VANDERBILT (US) — Both men and women workers who are at risk of sexual harassment on the job are paid more for exposure to that risk.
But while women are six times more likely to experience sexual harassment than men, they are paid 25 cents per hour more than workers who are not at risk—compared to men who receive 50 cents per hour more.
“Sexual harassment in the workplace is so universally despised that people require some extra compensation for exposure to a sexually harassing environment,” says Joni Hersch, professor of law and economics at Vanderbilt University.
The fact that workers receive higher pay for assuming a risk of sexual harassment does not validate subjecting workers to this risk or imply that legal protections are not needed, Hersch says.

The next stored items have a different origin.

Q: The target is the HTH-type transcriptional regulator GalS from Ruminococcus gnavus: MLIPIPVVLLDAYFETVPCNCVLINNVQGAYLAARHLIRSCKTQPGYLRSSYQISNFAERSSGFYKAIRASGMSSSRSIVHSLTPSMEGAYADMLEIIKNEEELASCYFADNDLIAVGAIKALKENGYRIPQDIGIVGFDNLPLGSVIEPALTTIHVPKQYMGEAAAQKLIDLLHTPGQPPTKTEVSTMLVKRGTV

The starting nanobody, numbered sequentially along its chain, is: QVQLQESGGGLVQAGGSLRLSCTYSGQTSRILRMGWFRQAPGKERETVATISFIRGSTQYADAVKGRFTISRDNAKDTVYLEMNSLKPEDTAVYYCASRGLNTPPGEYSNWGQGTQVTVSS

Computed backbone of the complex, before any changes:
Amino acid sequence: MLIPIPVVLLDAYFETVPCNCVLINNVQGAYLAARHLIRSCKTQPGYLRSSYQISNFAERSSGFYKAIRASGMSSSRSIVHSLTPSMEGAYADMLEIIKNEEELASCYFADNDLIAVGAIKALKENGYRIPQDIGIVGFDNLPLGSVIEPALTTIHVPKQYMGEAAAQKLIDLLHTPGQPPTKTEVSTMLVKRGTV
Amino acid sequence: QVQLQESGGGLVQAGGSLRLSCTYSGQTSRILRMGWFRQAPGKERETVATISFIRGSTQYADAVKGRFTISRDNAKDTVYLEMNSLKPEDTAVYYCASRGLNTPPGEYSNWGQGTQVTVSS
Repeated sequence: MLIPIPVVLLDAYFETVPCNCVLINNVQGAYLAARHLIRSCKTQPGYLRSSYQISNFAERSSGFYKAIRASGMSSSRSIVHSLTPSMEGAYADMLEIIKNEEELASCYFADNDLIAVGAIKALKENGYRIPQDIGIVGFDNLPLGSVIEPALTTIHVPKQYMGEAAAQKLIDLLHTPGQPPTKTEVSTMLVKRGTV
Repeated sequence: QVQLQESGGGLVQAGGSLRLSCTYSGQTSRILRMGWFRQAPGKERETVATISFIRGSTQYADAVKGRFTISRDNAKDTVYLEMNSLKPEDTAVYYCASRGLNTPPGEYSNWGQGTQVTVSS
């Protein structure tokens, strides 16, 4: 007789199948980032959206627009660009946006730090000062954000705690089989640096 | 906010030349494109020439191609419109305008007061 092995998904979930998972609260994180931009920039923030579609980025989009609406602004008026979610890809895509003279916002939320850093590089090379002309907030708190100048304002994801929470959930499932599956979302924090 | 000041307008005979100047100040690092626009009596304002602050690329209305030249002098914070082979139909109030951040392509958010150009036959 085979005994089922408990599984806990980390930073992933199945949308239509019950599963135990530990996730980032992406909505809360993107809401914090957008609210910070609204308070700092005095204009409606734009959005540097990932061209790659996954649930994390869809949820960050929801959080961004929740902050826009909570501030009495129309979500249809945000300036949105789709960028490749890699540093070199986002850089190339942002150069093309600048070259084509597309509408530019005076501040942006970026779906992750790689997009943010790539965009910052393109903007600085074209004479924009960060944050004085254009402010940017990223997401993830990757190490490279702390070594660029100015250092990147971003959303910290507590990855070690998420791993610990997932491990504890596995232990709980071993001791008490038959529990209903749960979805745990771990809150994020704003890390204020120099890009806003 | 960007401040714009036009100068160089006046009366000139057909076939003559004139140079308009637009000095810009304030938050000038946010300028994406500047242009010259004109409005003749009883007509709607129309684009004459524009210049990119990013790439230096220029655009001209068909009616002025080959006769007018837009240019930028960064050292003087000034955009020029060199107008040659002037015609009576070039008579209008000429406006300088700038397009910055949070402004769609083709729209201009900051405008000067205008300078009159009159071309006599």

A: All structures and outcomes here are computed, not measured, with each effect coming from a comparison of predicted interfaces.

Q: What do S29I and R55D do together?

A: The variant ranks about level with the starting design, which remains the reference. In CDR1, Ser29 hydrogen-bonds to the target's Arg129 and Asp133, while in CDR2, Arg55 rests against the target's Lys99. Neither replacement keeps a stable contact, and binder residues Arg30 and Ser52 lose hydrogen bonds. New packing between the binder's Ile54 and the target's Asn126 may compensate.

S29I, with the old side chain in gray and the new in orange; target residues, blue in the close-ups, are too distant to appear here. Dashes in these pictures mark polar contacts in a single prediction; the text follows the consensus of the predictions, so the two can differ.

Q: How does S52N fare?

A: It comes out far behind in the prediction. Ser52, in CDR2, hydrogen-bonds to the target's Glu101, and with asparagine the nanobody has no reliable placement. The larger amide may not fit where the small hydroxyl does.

“The only other work-related risks that receive hazard pay are for risk of injury or fatality, and society would still prefer to eliminate workplace injuries and fatalities as well as sexual harassment in the workplace.”
For the study, published in American Economic Review, Hersch used data on claims of sexual harassment filed with the Equal Employment Opportunity Commission or the corresponding local Fair Employment Practices Agencies, which collectively receive about 14,000 allegations of sexual harassment annually.
The findings, that take into account a wide array of individual worker characteristics, including education and occupation, include:
- Female workers are six times more likely than male workers to experience sexual harassment on the job.
- Women in jobs with an average risk of sexual harassment are paid, on average, 25 cents per hour more than comparable women in jobs with little risk of sexual harassment.
- Men in jobs with an average risk of sexual harassment receive, on average, 50 cents per hour more.